Of course, real money slot machine games are far from the most optimal gambling experience you can find, either. The house edge on such games are usually 5% or more-sometimes much more. We've read about slot machines at the airport in Las Vegas with a house edge of 15% to 25%. You'll face better odds playing the lottery.
When you compare that kind of high house edge with the edge of a game like blackjack, which can be considerably lower than 1%, it seems as if there's no reason to ever put any money into a slot machine game. But the reality is that slot machine games offer some perks over other casino games with better odds.
The biggest of these perks is the possibility of winning a large jackpot with a single small bet. If you're playing blackjack, for example, most of the time you'll win even money. If you split and double down, you might win four times to eight times your initial bet. If you're playing roulette, the best you can hope for is a 35 to 1 payout.
That's the kind of payoff that a lot of people find valuable even when the odds of it happening are so small as to be practically non-existent. We've known people who told us that just fantasizing about what they'd do with a million dollars made a dollar bet on a Mega Millions game worth the money, even though the odds of winning such a game are lower than the odds of being struck by lightning.
Type of Slot Machine Games
You can find multiple ways of categorizing slot machine games. The following three are the most common.
One way to categorize slot machine games is by looking at how many reels and paylines the games have. You'll usually only find one of two set-ups when it comes to the number of reels.
There are exceptions, but the overwhelming majority of slot machine games fall into one of those two categories. (And in case you're a total neophyte, the "reels" are what spin in the game. The symbols are on the spinning reels. Without reels, you have no slot machine game at all, because spinning reels are what make a slot machine game a slot machine game.)
3 reel slots are the traditional older games that have been around since the turn of the last century. Even though many of them look exactly the same as their mechanical cousins, modern 3 reel slot machines operate in the same way as video slots. Outcomes are determined by a miniature computer called a random number generator (RNG). The reels are just for show.
Antique 3 reel slot machines (if they're old enough) still contain mechanical moving parts as their reels. These reels are actual metal strips with images painted on them, and they literally do spin until they randomly stop-it's a matter of springs and electric machinery, unaided by a computer.
5 reel slots, on the other hand, usually resemble 3 reel slots in only the most superficial of ways. The reels are obviously just computer-generated animation. Yeah, they still spin, but they're not actual strips of metal at all.

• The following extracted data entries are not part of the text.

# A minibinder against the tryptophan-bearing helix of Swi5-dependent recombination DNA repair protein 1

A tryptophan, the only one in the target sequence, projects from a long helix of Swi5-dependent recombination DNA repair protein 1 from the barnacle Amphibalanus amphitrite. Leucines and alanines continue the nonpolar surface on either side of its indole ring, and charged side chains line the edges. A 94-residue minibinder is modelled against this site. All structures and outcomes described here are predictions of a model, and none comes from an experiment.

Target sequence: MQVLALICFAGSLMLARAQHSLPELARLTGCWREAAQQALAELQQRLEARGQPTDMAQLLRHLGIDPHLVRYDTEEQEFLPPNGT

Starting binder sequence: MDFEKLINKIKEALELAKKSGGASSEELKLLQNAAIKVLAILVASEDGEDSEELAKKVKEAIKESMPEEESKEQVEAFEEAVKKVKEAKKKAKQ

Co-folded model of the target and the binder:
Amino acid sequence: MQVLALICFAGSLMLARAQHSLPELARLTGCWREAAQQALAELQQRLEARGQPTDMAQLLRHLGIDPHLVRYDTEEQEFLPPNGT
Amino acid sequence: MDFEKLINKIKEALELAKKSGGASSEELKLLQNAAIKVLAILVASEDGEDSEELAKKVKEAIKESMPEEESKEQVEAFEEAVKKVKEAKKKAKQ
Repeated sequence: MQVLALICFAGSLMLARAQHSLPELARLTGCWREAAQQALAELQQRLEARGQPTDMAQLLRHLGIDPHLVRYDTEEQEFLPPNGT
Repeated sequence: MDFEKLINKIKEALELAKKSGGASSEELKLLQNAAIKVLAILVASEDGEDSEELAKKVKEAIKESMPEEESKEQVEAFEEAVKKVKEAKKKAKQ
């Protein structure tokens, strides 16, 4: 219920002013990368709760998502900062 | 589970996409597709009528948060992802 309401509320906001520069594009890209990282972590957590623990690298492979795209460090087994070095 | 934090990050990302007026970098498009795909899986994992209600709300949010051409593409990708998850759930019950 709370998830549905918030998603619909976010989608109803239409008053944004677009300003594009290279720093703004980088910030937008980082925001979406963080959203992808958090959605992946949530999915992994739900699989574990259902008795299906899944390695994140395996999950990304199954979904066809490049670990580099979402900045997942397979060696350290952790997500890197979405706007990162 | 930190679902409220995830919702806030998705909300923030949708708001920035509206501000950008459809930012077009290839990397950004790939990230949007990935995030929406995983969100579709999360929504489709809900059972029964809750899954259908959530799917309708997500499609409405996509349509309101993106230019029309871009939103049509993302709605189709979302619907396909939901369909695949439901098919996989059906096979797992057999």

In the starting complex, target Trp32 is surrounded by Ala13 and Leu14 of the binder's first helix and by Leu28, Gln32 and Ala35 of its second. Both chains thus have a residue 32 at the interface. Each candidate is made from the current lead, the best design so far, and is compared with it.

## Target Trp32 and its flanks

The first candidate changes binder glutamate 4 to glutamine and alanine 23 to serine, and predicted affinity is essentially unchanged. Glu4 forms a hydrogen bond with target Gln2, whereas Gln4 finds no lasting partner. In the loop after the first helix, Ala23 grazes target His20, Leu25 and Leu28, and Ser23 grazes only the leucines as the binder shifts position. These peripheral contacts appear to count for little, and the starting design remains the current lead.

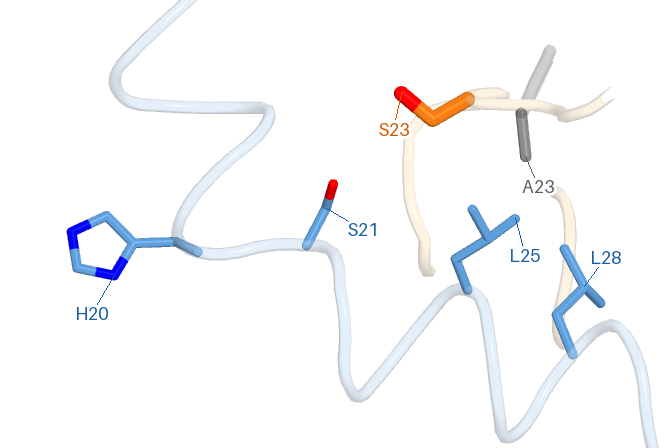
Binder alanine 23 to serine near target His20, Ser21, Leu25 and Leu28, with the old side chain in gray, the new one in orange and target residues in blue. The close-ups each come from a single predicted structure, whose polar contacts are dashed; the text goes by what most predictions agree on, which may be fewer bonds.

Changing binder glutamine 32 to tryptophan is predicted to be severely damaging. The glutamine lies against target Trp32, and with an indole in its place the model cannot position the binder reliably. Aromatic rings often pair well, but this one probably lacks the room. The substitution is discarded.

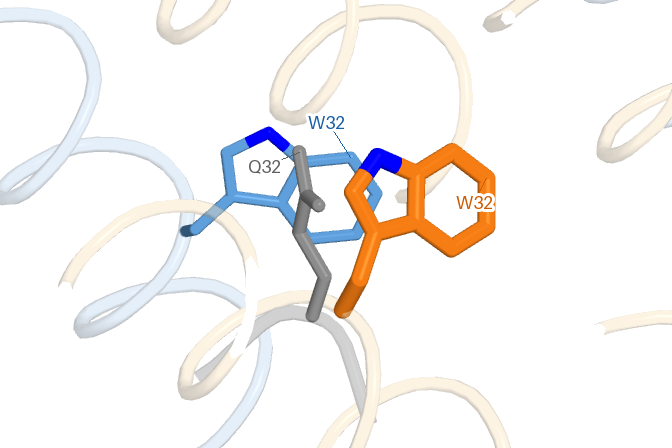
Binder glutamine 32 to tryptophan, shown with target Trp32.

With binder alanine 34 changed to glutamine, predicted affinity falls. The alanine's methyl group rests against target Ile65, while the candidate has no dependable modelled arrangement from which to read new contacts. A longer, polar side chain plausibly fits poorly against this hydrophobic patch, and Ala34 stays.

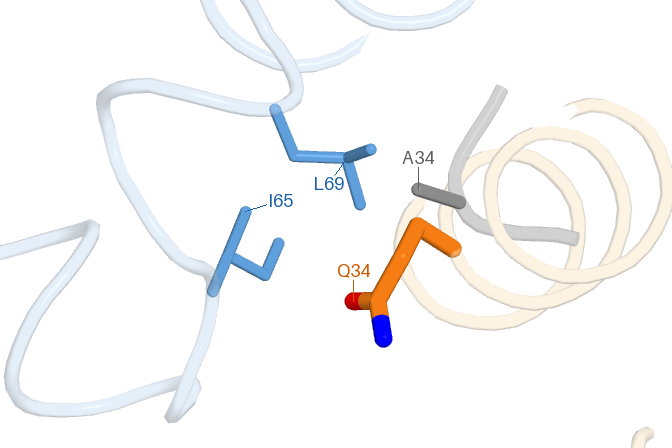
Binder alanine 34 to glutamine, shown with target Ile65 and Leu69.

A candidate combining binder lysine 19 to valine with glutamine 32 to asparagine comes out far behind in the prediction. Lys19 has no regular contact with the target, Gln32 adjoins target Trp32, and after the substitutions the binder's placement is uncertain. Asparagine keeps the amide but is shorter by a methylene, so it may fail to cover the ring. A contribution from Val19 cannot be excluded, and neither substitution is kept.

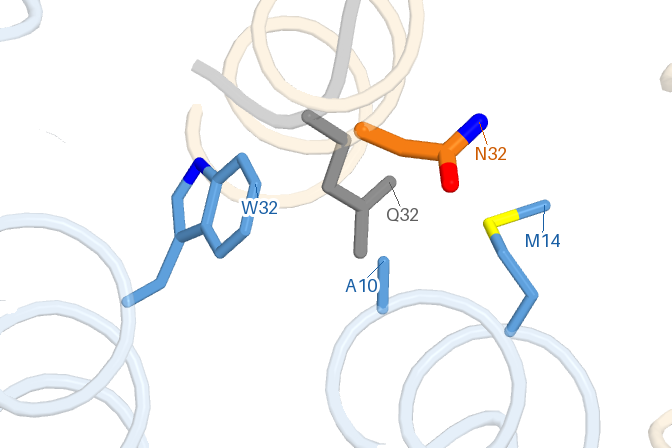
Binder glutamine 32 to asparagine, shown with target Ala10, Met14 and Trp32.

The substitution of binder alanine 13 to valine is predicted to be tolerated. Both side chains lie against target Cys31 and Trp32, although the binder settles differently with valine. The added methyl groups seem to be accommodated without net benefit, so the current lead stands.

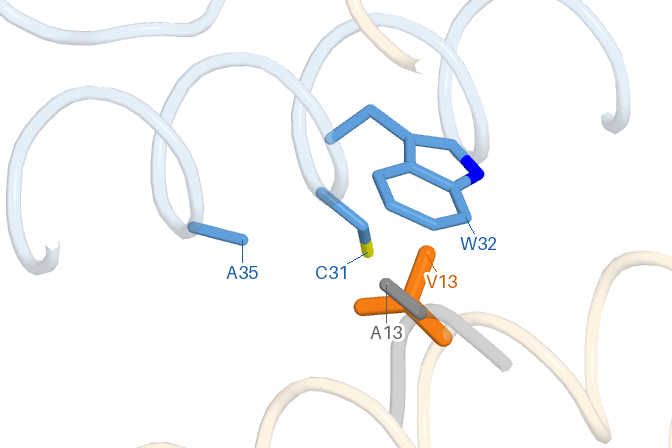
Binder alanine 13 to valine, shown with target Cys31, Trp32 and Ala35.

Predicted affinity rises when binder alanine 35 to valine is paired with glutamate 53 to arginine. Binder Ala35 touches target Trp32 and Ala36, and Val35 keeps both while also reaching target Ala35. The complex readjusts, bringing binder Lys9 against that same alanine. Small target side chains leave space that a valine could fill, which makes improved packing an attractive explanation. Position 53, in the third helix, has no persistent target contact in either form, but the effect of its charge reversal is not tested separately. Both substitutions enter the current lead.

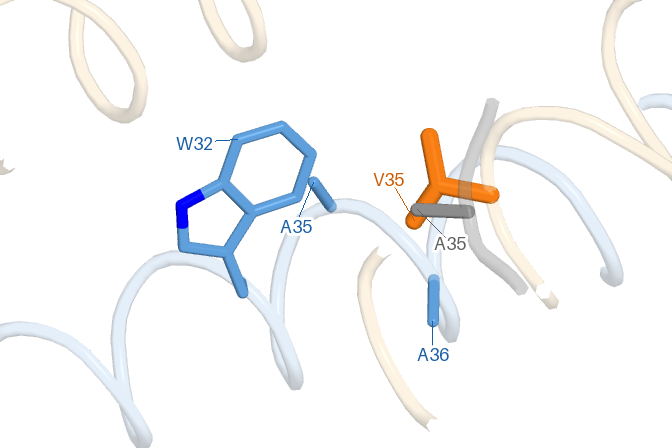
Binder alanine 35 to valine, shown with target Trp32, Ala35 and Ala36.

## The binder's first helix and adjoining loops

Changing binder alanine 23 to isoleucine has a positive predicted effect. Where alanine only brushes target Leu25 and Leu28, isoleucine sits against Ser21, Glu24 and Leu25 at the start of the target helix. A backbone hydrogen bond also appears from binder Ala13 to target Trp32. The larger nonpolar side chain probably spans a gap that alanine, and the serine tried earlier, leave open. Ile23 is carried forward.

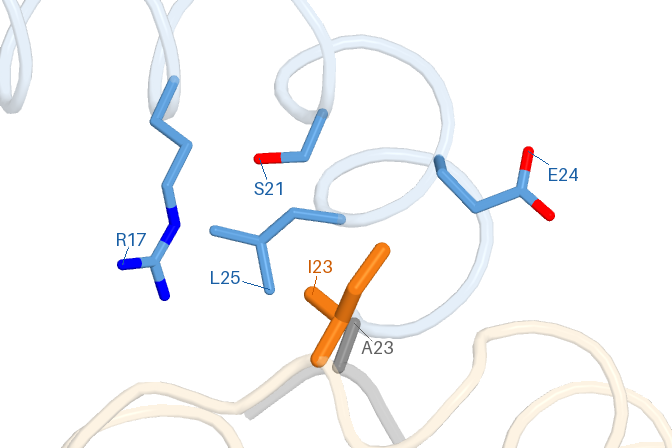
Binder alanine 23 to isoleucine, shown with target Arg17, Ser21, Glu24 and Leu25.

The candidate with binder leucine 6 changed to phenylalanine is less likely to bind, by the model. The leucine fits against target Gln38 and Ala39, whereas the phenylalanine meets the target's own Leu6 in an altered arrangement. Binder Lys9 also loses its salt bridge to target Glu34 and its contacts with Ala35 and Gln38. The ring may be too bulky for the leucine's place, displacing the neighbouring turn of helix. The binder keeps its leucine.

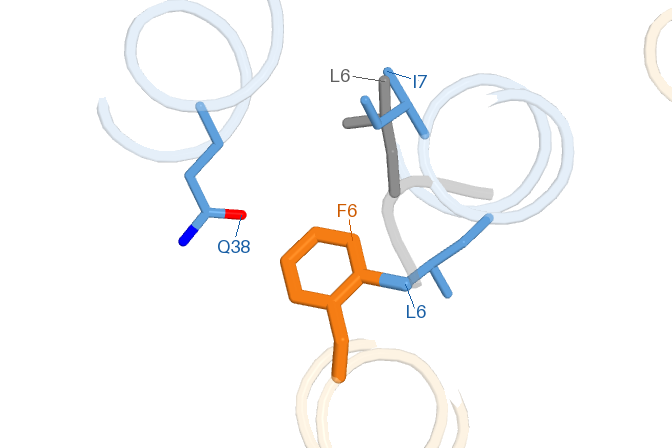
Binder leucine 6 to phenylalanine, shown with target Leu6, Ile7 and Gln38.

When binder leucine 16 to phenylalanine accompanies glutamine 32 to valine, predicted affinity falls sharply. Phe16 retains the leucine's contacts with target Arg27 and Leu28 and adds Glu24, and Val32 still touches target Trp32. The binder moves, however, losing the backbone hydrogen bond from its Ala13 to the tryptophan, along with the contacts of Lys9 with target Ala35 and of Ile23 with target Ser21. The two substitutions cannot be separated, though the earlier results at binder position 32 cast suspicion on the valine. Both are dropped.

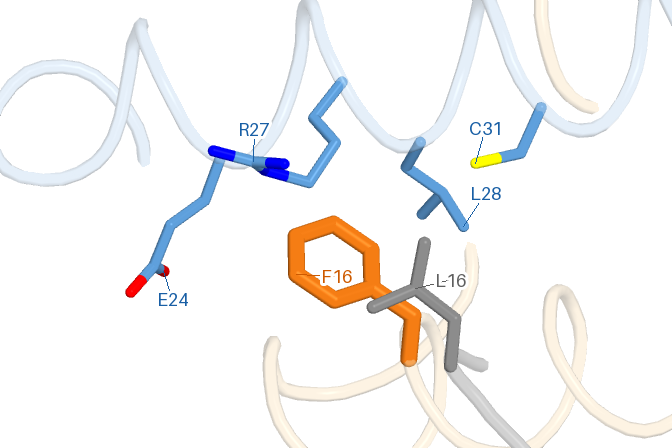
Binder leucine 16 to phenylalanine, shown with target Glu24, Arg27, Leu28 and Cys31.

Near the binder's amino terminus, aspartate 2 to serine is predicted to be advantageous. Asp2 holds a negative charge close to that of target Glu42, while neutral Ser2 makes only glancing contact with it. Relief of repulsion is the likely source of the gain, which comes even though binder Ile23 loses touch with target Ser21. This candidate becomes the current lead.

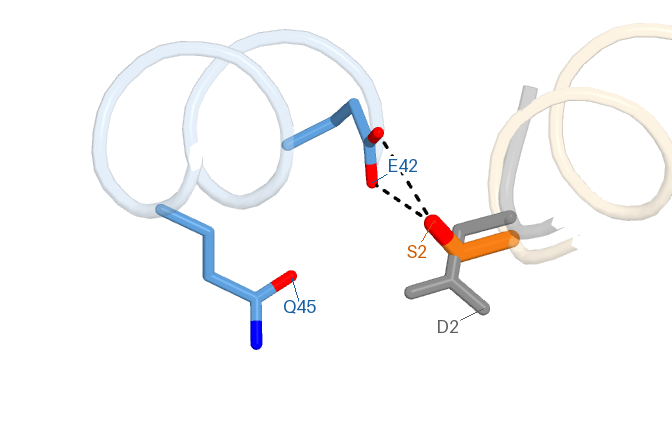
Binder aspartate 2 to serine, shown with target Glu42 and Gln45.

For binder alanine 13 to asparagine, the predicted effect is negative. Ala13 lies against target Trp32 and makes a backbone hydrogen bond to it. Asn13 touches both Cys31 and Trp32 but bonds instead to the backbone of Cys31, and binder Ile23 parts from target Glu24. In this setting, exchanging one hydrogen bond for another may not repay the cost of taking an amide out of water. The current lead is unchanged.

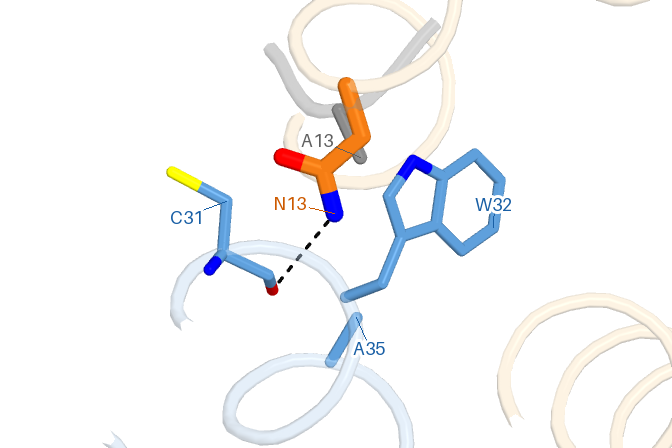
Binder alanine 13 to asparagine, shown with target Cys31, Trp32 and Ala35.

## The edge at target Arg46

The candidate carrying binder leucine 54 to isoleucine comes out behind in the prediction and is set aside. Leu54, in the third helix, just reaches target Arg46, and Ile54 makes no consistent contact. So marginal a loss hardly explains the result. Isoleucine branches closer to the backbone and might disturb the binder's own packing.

All modern 5 reel slot machine games also use a random number generator to determine their results.
But when you start talking about paylines, you get a lot more variation. Many 3 reel slots only have a single payline-horizontally across the middle. If symbols match across that payline, you win. If not, you don't. That's pretty simple.
But modern video slot machine games also have multiple paylines in a bewildering array of patterns. But you have to place a bet for every payline you want to activate. These games offer a help screen which draws the paylines for you, and if you get matches on any of those paylines, you win a payout.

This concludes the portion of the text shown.